Write out all of the records precisely. Skip anything that is a picture.

Data provided Start Marker

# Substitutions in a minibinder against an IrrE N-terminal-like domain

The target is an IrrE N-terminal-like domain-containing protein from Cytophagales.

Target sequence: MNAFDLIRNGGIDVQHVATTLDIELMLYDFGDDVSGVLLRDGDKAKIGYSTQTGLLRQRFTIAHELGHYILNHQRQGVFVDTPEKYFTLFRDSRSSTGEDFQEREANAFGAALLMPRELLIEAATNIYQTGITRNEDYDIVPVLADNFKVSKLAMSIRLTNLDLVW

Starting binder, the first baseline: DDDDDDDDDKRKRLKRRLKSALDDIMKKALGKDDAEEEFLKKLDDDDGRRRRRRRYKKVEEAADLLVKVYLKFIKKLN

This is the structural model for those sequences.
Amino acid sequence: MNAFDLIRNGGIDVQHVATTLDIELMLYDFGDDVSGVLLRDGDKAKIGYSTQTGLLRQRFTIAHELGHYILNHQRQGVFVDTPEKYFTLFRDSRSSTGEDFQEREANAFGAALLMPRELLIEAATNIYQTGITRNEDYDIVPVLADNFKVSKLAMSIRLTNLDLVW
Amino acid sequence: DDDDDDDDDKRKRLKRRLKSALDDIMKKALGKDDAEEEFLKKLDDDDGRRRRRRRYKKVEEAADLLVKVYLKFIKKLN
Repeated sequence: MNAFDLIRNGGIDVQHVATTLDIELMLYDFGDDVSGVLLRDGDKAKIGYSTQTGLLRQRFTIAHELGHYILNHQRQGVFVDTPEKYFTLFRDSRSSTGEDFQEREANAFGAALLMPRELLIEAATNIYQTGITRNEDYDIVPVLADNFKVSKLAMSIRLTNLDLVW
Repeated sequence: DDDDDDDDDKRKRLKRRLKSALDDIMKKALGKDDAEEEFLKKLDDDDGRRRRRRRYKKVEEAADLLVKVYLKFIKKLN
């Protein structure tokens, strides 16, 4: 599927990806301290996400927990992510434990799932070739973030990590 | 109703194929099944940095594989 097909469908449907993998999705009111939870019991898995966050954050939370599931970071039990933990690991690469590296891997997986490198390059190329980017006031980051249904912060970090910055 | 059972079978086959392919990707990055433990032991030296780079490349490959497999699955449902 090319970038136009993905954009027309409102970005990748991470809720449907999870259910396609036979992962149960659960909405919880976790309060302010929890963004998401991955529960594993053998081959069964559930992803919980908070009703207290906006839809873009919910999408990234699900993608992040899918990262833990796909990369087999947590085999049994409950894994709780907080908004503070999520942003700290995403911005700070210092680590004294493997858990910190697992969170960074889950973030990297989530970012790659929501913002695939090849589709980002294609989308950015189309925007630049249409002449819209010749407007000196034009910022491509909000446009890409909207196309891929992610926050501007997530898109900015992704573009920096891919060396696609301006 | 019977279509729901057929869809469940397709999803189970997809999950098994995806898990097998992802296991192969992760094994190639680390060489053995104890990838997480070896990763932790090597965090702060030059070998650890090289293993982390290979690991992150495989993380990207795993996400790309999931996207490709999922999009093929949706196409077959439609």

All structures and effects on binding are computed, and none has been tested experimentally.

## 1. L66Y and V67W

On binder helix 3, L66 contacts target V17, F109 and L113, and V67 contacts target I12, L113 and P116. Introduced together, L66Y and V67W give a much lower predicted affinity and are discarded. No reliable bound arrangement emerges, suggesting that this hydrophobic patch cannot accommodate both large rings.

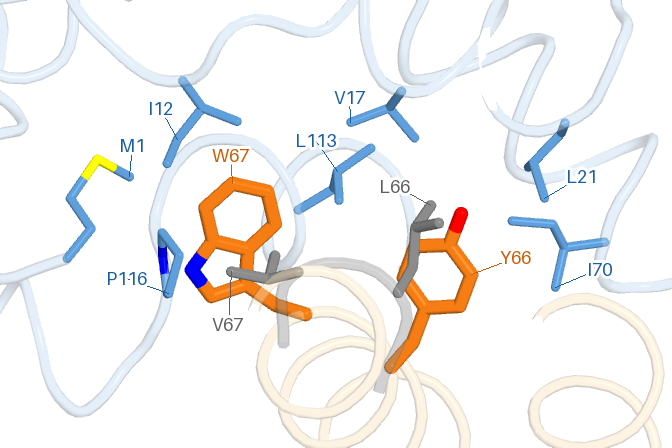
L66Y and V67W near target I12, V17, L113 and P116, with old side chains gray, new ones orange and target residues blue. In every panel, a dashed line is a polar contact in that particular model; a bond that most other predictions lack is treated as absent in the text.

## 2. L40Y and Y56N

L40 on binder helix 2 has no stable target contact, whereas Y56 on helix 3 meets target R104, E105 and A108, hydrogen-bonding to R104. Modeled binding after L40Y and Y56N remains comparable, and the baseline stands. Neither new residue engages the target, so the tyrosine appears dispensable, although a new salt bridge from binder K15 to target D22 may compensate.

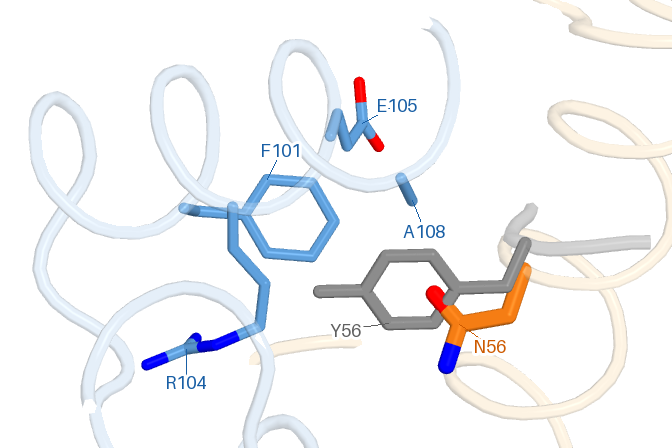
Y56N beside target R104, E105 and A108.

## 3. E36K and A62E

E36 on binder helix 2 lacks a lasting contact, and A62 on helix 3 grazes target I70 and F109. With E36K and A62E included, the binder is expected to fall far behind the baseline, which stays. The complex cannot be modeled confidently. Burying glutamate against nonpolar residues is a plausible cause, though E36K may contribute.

Data provided End Marker

▸ Reply to the exercise
# Substitutions in a minibinder against an IrrE N-terminal-like domain

The target is an IrrE N-terminal-like domain-containing protein from Cytophagales.

Target sequence: MNAFDLIRNGGIDVQHVATTLDIELMLYDFGDDVSGVLLRDGDKAKIGYSTQTGLLRQRFTIAHELGHYILNHQRQGVFVDTPEKYFTLFRDSRSSTGEDFQEREANAFGAALLMPRELLIEAATNIYQTGITRNEDYDIVPVLADNFKVSKLAMSIRLTNLDLVW

Starting binder, the first baseline: DDDDDDDDDKRKRLKRRLKSALDDIMKKALGKDDAEEEFLKKLDDDDGRRRRRRRYKKVEEAADLLVKVYLKFIKKLN

This is the structural model for those sequences.
Amino acid sequence: MNAFDLIRNGGIDVQHVATTLDIELMLYDFGDDVSGVLLRDGDKAKIGYSTQTGLLRQRFTIAHELGHYILNHQRQGVFVDTPEKYFTLFRDSRSSTGEDFQEREANAFGAALLMPRELLIEAATNIYQTGITRNEDYDIVPVLADNFKVSKLAMSIRLTNLDLVW
Amino acid sequence: DDDDDDDDDKRKRLKRRLKSALDDIMKKALGKDDAEEEFLKKLDDDDGRRRRRRRYKKVEEAADLLVKVYLKFIKKLN
Repeated sequence: MNAFDLIRNGGIDVQHVATTLDIELMLYDFGDDVSGVLLRDGDKAKIGYSTQTGLLRQRFTIAHELGHYILNHQRQGVFVDTPEKYFTLFRDSRSSTGEDFQEREANAFGAALLMPRELLIEAATNIYQTGITRNEDYDIVPVLADNFKVSKLAMSIRLTNLDLVW
Repeated sequence: DDDDDDDDDKRKRLKRRLKSALDDIMKKALGKDDAEEEFLKKLDDDDGRRRRRRRYKKVEEAADLLVKVYLKFIKKLN
């Protein structure tokens, strides 16, 4: 599927990806301290996400927990992510434990799932070739973030990590 | 109703194929099944940095594989 097909469908449907993998999705009111939870019991898995966050954050939370599931970071039990933990690991690469590296891997997986490198390059190329980017006031980051249904912060970090910055 | 059972079978086959392919990707990055433990032991030296780079490349490959497999699955449902 090319970038136009993905954009027309409102970005990748991470809720449907999870259910396609036979992962149960659960909405919880976790309060302010929890963004998401991955529960594993053998081959069964559930992803919980908070009703207290906006839809873009919910999408990234699900993608992040899918990262833990796909990369087999947590085999049994409950894994709780907080908004503070999520942003700290995403911005700070210092680590004294493997858990910190697992969170960074889950973030990297989530970012790659929501913002695939090849589709980002294609989308950015189309925007630049249409002449819209010749407007000196034009910022491509909000446009890409909207196309891929992610926050501007997530898109900015992704573009920096891919060396696609301006 | 019977279509729901057929869809469940397709999803189970997809999950098994995806898990097998992802296991192969992760094994190639680390060489053995104890990838997480070896990763932790090597965090702060030059070998650890090289293993982390290979690991992150495989993380990207795993996400790309999931996207490709999922999009093929949706196409077959439609």

All structures and effects on binding are computed, and none has been tested experimentally.

## 1. L66Y and V67W

On binder helix 3, L66 contacts target V17, F109 and L113, and V67 contacts target I12, L113 and P116. Introduced together, L66Y and V67W give a much lower predicted affinity and are discarded. No reliable bound arrangement emerges, suggesting that this hydrophobic patch cannot accommodate both large rings.

L66Y and V67W near target I12, V17, L113 and P116, with old side chains gray, new ones orange and target residues blue. In every panel, a dashed line is a polar contact in that particular model; a bond that most other predictions lack is treated as absent in the text.

## 2. L40Y and Y56N

L40 on binder helix 2 has no stable target contact, whereas Y56 on helix 3 meets target R104, E105 and A108, hydrogen-bonding to R104. Modeled binding after L40Y and Y56N remains comparable, and the baseline stands. Neither new residue engages the target, so the tyrosine appears dispensable, although a new salt bridge from binder K15 to target D22 may compensate.

Y56N beside target R104, E105 and A108.

## 3. E36K and A62E

E36 on binder helix 2 lacks a lasting contact, and A62 on helix 3 grazes target I70 and F109. With E36K and A62E included, the binder is expected to fall far behind the baseline, which stays. The complex cannot be modeled confidently. Burying glutamate against nonpolar residues is a plausible cause, though E36K may contribute.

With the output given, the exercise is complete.